→ YOUR INSTRUCTIONS: The stretch wanted below opens at the line containing "The site on" and closes at the line containing "Co-folded model of". Please return it exactly, with no other lines.

-------- MATERIAL SUPPLIED --------

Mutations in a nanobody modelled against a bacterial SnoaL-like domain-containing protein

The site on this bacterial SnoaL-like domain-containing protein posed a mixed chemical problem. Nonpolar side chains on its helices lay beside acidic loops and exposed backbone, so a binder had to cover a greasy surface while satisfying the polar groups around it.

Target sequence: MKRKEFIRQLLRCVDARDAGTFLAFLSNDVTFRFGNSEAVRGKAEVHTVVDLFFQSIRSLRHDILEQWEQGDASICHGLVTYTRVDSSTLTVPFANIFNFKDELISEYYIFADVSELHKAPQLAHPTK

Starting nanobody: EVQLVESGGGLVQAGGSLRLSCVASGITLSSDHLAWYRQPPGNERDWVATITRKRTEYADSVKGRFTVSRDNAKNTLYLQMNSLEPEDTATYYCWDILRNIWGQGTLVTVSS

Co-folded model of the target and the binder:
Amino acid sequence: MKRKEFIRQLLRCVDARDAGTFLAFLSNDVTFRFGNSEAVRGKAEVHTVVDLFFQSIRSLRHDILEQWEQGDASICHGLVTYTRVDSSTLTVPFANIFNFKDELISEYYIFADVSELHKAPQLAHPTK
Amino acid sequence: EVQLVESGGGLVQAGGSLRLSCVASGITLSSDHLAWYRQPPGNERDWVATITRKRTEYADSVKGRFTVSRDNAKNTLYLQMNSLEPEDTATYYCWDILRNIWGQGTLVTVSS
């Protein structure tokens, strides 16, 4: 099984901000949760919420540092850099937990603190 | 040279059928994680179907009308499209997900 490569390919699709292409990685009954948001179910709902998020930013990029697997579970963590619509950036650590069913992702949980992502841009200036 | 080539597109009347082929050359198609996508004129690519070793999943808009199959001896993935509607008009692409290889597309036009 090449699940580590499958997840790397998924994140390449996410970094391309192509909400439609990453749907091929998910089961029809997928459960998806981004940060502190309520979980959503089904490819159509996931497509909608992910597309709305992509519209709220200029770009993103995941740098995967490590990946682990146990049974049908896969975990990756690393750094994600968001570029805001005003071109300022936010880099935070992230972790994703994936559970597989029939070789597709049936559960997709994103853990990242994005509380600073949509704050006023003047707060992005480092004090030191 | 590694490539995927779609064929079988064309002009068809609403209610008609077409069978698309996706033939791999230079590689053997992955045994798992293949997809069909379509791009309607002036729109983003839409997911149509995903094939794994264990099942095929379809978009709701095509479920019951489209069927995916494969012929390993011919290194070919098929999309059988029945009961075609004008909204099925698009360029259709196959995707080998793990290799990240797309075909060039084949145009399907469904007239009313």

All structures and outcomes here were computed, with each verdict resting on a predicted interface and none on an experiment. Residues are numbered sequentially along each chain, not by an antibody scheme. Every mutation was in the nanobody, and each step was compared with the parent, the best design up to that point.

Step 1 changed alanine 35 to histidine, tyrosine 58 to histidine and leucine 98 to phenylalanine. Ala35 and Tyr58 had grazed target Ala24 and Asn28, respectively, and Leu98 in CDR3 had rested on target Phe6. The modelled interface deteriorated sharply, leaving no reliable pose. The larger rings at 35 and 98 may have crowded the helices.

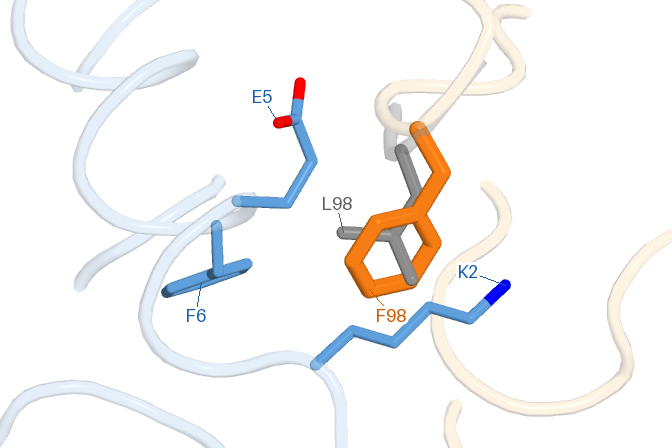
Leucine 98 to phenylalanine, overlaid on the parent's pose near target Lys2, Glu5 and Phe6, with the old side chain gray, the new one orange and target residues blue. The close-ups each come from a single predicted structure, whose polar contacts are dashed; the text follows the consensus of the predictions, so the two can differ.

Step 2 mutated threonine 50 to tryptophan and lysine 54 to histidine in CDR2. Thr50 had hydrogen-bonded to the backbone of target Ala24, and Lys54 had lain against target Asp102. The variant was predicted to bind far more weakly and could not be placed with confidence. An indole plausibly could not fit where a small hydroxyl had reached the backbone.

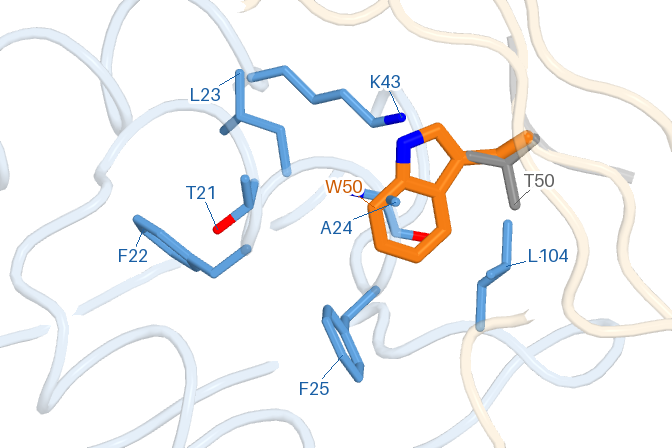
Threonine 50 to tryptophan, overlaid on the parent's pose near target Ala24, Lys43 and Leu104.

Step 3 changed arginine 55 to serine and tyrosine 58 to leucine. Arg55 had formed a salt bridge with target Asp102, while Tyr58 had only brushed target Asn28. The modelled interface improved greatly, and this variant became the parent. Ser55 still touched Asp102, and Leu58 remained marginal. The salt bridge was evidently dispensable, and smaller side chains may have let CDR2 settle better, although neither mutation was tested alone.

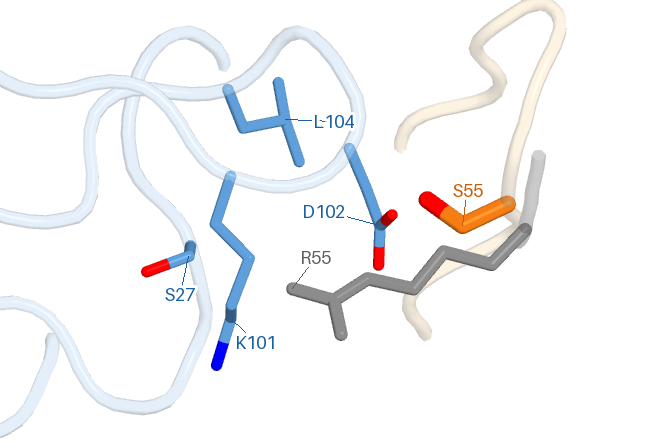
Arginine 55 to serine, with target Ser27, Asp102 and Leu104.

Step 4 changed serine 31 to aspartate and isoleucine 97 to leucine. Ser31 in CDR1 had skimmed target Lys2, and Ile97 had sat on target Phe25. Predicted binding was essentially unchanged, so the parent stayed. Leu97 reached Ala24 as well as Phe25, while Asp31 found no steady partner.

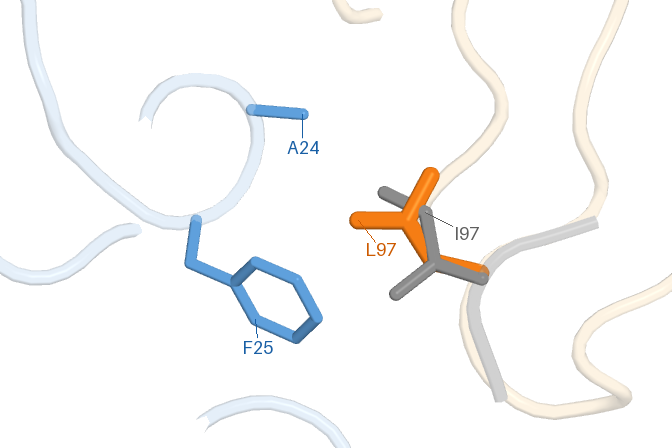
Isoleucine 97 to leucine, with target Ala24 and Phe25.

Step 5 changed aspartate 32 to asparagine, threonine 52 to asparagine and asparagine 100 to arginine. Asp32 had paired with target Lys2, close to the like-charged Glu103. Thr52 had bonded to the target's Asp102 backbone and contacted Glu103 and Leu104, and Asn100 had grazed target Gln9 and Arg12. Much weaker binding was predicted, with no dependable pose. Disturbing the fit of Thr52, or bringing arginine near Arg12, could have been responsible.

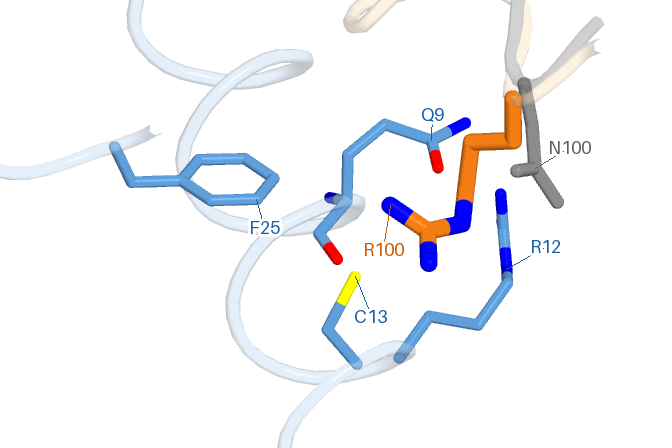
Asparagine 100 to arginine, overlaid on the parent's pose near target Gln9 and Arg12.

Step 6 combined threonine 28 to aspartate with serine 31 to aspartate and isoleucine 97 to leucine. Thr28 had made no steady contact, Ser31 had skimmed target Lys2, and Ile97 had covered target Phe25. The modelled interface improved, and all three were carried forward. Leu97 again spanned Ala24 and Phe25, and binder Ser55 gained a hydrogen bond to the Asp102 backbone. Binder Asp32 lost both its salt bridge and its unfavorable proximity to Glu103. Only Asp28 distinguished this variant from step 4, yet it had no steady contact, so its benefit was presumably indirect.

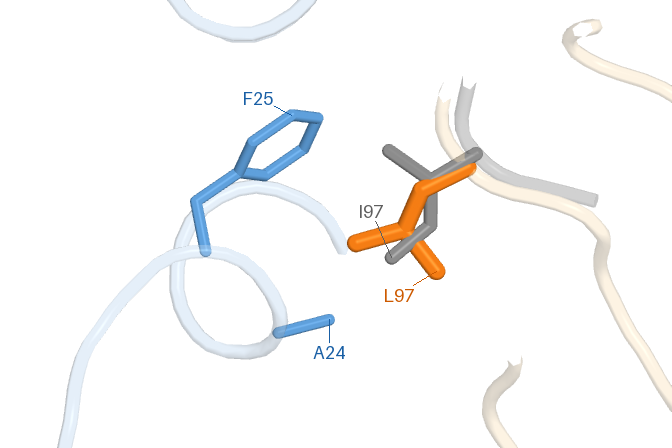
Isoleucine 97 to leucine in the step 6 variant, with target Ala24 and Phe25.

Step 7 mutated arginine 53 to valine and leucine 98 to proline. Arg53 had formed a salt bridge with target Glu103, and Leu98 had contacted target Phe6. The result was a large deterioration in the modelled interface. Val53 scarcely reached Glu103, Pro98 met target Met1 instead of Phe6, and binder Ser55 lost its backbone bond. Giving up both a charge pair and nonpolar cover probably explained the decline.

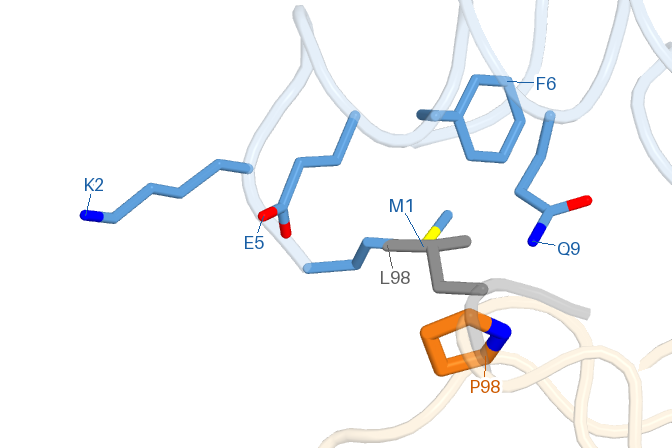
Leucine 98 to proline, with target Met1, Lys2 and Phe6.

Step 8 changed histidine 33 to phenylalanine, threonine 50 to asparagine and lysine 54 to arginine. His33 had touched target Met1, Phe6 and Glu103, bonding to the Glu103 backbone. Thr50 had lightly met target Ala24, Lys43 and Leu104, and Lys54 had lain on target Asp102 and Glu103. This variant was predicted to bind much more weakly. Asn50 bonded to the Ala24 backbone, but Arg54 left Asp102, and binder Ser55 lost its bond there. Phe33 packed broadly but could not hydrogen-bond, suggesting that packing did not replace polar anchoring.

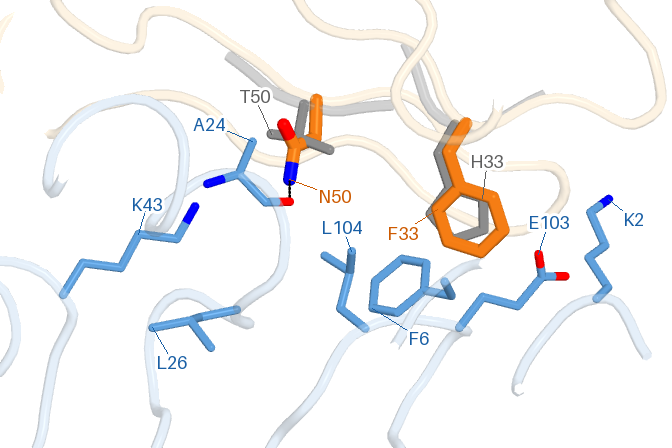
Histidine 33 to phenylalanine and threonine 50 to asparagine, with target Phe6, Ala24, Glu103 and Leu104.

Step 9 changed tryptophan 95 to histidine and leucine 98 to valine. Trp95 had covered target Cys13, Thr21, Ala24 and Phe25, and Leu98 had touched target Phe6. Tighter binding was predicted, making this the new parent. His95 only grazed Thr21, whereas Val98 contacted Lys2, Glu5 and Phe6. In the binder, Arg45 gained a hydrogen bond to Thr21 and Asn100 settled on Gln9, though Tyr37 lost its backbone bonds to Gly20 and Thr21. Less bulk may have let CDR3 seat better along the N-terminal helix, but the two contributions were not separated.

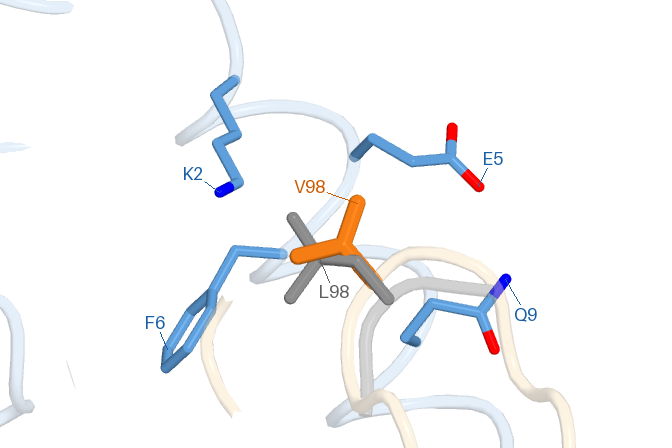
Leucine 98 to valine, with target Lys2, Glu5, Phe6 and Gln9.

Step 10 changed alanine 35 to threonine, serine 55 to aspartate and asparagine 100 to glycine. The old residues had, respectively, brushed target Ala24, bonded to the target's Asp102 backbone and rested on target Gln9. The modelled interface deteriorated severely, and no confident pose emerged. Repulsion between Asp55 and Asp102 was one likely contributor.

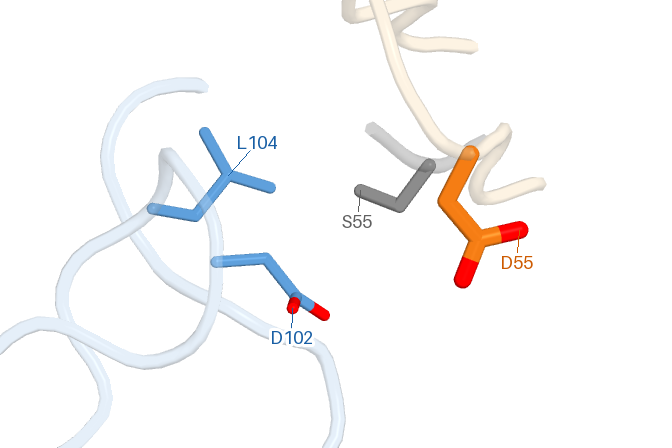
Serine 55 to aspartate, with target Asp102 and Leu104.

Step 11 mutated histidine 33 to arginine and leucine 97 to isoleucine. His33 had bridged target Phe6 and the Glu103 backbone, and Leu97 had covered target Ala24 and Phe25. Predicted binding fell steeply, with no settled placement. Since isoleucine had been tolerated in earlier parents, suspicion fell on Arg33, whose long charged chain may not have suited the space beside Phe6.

--------

→ OUTPUT OF THE TASK:
The site on this bacterial SnoaL-like domain-containing protein posed a mixed chemical problem. Nonpolar side chains on its helices lay beside acidic loops and exposed backbone, so a binder had to cover a greasy surface while satisfying the polar groups around it.

Target sequence: MKRKEFIRQLLRCVDARDAGTFLAFLSNDVTFRFGNSEAVRGKAEVHTVVDLFFQSIRSLRHDILEQWEQGDASICHGLVTYTRVDSSTLTVPFANIFNFKDELISEYYIFADVSELHKAPQLAHPTK

Starting nanobody: EVQLVESGGGLVQAGGSLRLSCVASGITLSSDHLAWYRQPPGNERDWVATITRKRTEYADSVKGRFTVSRDNAKNTLYLQMNSLEPEDTATYYCWDILRNIWGQGTLVTVSS

Co-folded model of the target and the binder:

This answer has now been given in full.